Multiple pathways that compete with the traditional free radical chain to generate products other than hydroperoxides and aldehydes have been increasingly recognized. This presents new challenges and incentives for tracking and comparing the evolution of more products, including epoxides, to assess lipid oxidation progress accurately. Significant discrepancies in the detection of epoxides in different laboratories led to the question of whether routine procedures used in handling lipids might cause loss of some types of products and thus skew views of active lipid oxidation pathways and oxidation extent.

To assess this possibility, synthetic standards of epoxides, aldehydes, and fatty acid methyl esters were dissolved in different solvents and carried through procedures used commonly in lipid extraction (manual, pressurized solvent extraction, Soxhlet, Bligh-Dyer), sample handling (filtration or separation through different media), and storage (three temperatures). These solutions were also mixed with microcrystalline cellulose to mimic food matrices and then extracted via Soxhlet and pressurized solvent extraction. Products were analyzed before and after procedures via gas chromatography with DB-5 and CP-Sil 88 columns and both normal phase and reserve phase high-performance liquid chromatography to quantitate loss and distinguish degradation of products from binding of products to media as sources of loss.
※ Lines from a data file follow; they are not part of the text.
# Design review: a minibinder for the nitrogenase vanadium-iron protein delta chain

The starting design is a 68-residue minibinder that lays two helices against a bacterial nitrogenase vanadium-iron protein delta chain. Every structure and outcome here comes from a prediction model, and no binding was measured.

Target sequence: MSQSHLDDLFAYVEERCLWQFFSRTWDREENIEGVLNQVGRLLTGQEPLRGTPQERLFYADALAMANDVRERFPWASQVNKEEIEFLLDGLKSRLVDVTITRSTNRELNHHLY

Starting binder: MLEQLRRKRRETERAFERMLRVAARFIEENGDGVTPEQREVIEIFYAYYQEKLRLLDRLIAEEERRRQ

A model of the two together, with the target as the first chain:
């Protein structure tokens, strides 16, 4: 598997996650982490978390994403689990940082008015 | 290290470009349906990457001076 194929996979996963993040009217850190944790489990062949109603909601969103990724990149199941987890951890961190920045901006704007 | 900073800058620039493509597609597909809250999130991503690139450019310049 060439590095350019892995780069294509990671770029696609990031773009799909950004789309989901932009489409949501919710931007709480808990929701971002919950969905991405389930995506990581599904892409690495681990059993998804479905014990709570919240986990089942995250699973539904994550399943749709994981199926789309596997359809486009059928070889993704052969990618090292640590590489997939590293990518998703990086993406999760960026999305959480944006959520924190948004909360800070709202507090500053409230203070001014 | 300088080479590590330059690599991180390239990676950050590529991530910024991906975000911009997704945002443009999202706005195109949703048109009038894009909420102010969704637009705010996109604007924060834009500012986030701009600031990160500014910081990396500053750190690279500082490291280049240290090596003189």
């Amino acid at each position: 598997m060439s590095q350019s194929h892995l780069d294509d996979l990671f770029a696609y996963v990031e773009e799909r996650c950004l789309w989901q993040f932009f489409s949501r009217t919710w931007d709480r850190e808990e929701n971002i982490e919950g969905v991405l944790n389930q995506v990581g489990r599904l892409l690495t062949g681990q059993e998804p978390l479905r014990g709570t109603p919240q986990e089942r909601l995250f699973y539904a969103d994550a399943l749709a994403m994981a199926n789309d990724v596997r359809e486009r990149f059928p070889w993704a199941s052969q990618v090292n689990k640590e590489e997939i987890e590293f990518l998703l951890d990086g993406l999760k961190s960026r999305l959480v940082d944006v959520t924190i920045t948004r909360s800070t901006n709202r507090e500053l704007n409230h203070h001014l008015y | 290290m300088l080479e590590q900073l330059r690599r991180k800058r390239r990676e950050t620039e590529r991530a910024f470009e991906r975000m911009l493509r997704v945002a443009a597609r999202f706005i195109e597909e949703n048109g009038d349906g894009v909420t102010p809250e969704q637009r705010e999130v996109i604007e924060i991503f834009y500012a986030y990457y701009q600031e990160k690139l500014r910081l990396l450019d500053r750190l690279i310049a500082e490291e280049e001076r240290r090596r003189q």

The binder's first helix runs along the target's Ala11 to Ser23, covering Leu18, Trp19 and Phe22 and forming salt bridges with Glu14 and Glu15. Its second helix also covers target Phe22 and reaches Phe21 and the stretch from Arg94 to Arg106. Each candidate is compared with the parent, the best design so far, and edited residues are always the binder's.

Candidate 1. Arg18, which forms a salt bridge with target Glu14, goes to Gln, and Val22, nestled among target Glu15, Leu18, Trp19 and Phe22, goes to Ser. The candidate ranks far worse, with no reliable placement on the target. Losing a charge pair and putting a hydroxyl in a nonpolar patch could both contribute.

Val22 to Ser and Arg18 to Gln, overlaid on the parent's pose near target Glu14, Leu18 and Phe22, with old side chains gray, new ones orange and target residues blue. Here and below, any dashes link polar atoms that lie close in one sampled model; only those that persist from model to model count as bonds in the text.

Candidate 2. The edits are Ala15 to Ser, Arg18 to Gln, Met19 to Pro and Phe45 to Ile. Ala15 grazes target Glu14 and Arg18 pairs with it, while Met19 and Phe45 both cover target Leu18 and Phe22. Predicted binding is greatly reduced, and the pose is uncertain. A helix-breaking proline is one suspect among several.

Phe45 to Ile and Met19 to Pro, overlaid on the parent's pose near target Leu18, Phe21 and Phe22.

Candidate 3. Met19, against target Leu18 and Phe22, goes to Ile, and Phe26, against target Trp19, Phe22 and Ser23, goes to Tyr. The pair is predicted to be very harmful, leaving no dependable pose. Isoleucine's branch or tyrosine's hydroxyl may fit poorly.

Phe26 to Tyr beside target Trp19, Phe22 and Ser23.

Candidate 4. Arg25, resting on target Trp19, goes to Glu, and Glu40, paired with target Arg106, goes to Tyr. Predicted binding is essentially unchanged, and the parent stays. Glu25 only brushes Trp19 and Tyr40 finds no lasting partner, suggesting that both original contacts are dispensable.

All procedures tested resulted in significant losses of the oxidation products tested. Notably, gravity filtration caused >50% losses of all products, especially at low concentrations, due to evaporation, binding to filters, and degradation. Vacuum filtration improved the recovery of short-chain epoxides and methyl esters from cellulose to ~75% and from glass fibers to 90%; recovery of aldehydes and long-chain epoxides was much lower. Soxhlet extractions accelerated thermal degradation. These observations remind us that sample handling contributes to the loss and degradation of lipid oxidation products, thereby compromising the accurate detection of lipid oxidation levels and interpretation of active pathways.